卡瑪和召喚師坐在涼亭之中。石製的桌椅上擺著茶具,茶葉已經煮開了,淡淡的茶香隨著蒸騰的水氣漫延開來。
卡瑪為召喚師和自己斟了茶,然後坐回石椅,雙眼直視著坐在石桌另一端的男性。
「說說你的來意,召喚師。」卡瑪開口說道,她的背脊挺直,儀態莊嚴如同被精心雕琢的塑像卻不至於造成壓迫感。在愛歐尼亞,喝茶是一種藝術,而卡瑪將這門藝術給演示得淋漓盡致。
「妳知道我為何而來,魂之啟者。」召喚師抿了口熱茶,「劇變的前兆已經顯現,我們沒時間打啞謎。」雖然說了這樣的話,不過他的神態卻是一派輕鬆。
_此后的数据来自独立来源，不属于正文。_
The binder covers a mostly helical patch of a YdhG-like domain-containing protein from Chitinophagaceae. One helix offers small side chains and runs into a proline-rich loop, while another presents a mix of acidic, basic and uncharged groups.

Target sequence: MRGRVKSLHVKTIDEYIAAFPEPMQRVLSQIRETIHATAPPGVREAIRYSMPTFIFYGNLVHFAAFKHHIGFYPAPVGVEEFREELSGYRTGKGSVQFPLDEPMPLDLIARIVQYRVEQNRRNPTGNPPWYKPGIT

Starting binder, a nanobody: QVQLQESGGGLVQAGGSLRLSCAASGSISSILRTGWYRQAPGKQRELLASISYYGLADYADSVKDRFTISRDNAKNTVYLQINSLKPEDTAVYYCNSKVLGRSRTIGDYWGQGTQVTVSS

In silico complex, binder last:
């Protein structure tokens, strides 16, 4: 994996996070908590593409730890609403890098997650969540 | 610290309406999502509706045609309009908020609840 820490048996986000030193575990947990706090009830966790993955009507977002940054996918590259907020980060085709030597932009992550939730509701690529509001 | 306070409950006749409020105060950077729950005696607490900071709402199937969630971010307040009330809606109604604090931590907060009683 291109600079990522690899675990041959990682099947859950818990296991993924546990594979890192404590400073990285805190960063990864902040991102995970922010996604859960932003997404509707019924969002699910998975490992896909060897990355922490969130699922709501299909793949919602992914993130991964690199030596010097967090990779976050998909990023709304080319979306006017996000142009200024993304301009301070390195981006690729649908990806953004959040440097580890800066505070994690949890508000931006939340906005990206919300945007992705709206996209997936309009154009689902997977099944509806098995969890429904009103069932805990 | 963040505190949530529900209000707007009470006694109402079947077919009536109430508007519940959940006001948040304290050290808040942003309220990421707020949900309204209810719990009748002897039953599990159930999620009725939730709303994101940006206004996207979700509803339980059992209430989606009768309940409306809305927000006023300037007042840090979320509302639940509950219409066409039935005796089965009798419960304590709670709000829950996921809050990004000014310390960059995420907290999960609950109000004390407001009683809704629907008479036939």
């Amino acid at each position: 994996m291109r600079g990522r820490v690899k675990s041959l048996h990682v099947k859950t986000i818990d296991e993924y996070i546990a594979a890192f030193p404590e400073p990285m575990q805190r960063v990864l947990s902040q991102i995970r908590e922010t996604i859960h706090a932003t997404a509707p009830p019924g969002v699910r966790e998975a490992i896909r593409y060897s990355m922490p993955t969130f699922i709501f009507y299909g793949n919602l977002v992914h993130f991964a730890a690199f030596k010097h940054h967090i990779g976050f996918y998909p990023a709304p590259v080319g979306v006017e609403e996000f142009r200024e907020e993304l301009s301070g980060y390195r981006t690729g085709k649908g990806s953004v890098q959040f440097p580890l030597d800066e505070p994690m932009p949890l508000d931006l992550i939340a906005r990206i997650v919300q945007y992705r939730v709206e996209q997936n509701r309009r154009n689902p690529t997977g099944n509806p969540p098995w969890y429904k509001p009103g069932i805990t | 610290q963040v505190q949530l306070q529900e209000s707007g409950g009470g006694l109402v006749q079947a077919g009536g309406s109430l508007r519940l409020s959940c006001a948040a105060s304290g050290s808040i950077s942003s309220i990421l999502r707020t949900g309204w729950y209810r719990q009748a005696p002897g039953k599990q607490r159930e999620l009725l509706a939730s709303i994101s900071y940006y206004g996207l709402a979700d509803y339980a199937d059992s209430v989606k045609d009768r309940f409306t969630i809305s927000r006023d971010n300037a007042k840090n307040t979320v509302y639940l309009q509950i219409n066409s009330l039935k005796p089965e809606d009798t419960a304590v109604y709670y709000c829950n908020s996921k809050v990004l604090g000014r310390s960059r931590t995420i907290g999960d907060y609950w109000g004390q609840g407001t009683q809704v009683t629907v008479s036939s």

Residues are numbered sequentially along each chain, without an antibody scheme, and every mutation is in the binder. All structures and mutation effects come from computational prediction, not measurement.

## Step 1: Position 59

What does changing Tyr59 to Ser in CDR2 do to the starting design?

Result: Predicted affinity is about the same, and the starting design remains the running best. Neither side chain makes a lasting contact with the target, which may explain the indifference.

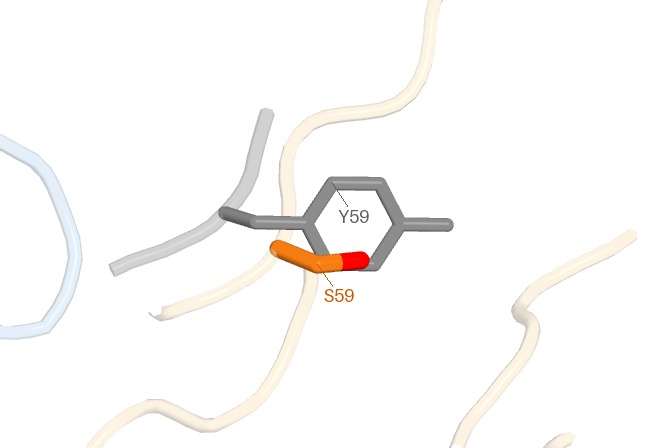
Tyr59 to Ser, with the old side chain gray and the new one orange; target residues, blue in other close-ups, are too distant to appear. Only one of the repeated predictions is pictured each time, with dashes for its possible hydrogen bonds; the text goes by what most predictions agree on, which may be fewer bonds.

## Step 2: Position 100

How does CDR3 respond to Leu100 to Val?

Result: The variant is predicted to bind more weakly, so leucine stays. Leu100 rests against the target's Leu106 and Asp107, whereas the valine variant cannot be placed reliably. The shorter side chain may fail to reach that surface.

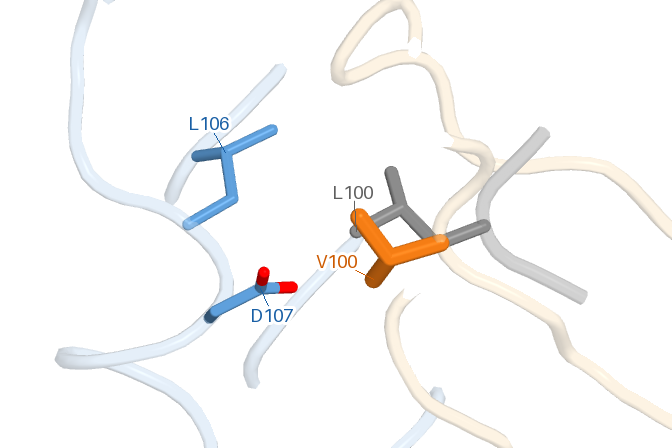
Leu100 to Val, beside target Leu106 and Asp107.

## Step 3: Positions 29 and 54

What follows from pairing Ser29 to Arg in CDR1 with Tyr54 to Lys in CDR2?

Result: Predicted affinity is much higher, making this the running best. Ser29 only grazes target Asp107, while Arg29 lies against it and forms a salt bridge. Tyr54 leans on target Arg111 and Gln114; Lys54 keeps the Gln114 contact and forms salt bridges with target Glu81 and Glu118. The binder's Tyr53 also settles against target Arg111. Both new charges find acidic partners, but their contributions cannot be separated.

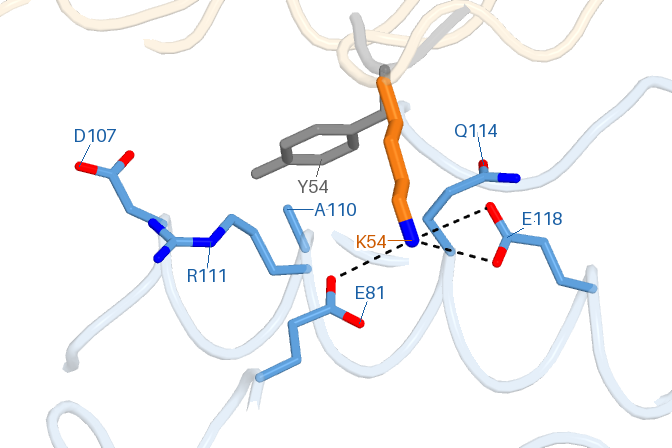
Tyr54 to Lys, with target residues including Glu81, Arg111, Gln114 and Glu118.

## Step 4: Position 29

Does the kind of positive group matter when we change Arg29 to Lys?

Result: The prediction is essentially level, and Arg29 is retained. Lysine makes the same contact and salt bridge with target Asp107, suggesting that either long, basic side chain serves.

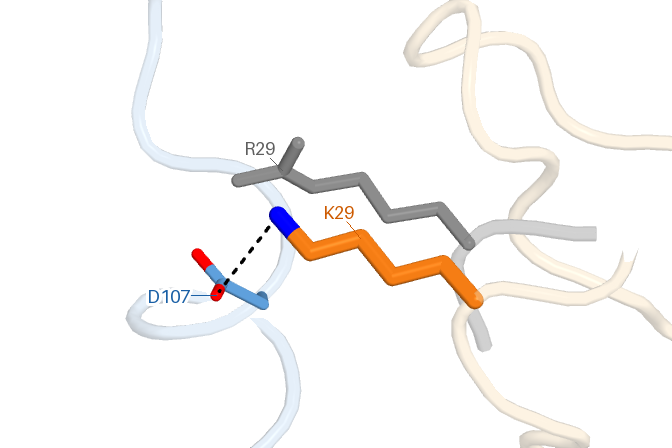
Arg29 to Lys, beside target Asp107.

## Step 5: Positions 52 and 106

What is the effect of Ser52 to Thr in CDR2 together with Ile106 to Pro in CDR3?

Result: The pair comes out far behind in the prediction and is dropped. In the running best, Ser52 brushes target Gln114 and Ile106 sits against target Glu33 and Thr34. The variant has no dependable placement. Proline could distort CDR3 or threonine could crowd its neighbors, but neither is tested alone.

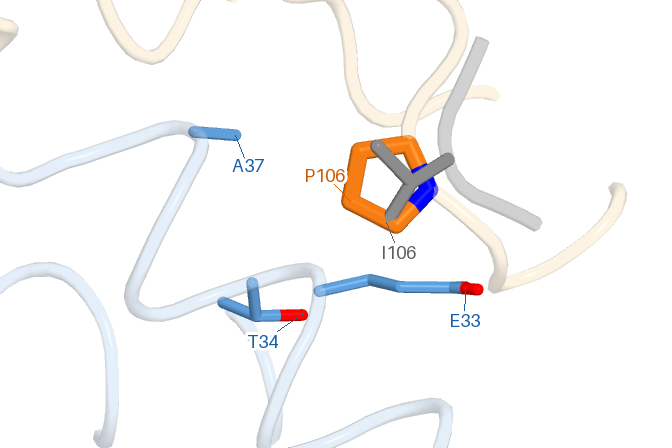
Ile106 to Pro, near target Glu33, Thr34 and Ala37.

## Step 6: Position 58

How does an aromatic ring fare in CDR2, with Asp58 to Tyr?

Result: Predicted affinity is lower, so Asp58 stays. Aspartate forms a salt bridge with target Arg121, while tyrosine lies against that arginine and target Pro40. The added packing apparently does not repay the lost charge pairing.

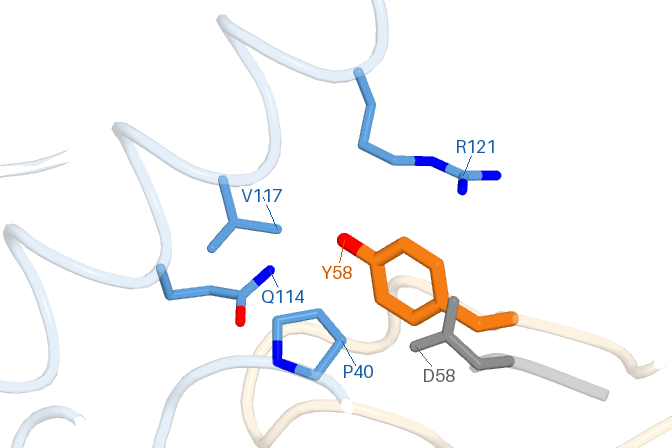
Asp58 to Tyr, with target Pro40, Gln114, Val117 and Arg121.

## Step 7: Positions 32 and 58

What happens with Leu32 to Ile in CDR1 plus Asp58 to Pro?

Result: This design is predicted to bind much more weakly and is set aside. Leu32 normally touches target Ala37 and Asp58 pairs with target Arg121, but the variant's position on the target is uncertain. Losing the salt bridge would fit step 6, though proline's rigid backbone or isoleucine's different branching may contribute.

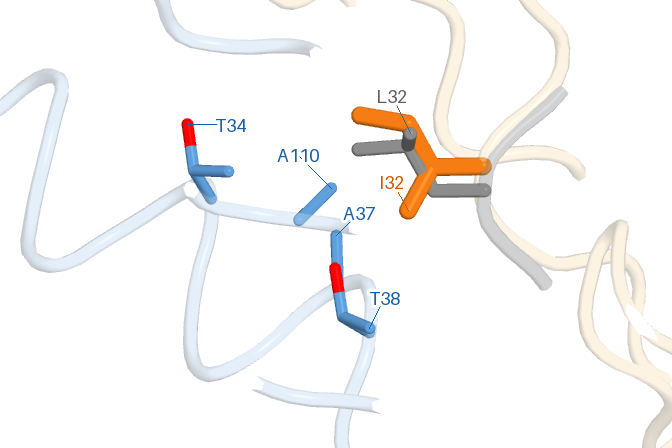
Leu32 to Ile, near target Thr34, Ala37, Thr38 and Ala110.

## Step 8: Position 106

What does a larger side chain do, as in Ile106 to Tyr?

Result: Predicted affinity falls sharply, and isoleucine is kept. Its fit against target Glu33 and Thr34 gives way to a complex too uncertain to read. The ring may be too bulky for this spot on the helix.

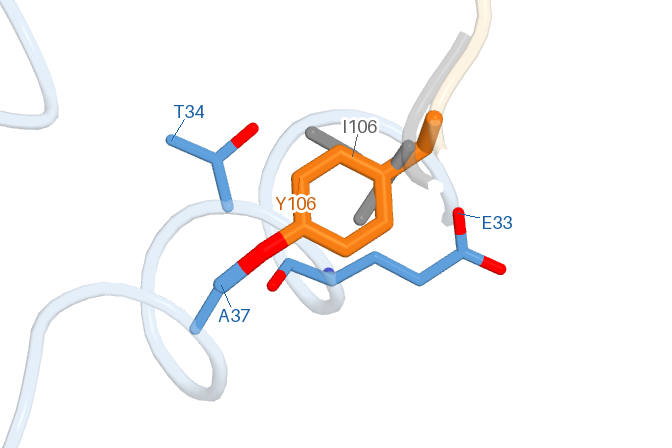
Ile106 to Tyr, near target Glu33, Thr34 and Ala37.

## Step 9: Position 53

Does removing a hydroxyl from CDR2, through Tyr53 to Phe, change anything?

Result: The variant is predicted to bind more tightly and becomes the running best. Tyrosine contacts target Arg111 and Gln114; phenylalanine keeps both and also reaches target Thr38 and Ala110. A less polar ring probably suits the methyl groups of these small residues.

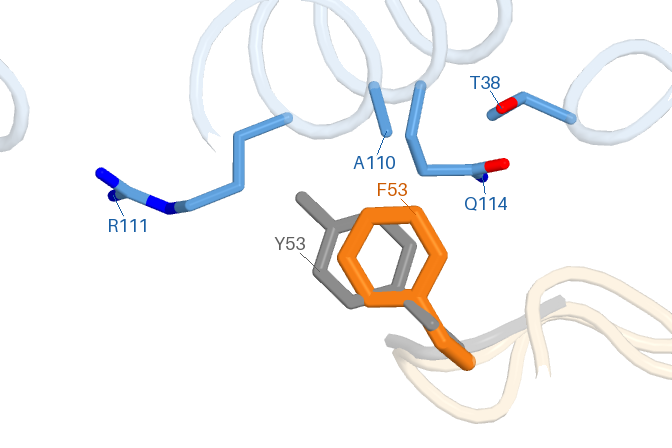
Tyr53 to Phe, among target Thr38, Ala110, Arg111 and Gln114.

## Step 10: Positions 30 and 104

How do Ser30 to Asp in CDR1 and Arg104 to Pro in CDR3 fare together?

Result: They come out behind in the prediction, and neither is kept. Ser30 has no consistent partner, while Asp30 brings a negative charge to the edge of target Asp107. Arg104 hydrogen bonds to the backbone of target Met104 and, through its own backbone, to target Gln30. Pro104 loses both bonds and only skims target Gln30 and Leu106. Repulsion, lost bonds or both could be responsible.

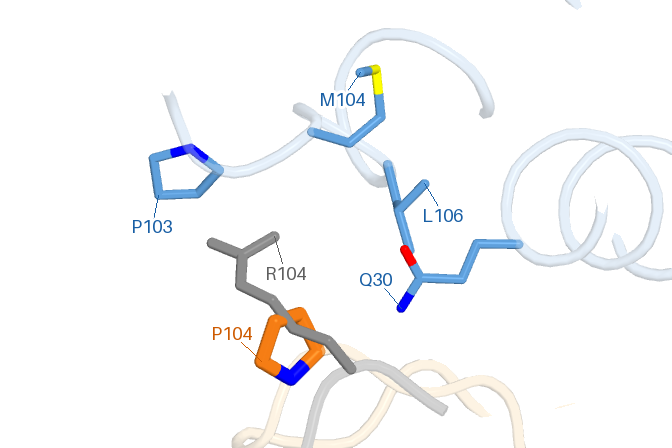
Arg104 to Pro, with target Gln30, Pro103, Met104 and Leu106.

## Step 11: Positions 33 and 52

「妄自臆測不是愛歐尼亞精神之一。」卡瑪微笑,「不過,我猜你已經聽聞從北方傳來的消息。」
召喚師點了點頭,「弗雷爾卓德的第三位公主踏入了戰爭學院的大門。冬之爪發出了戰爭宣言。正體不明的黯冰力量不斷侵蝕原本純淨的冰晶之力。」像是在討論天氣一般的隨意語氣,令整片瓦羅然大陸震盪的不祥話語由召喚師低垂的斗篷帽沿之下傳出。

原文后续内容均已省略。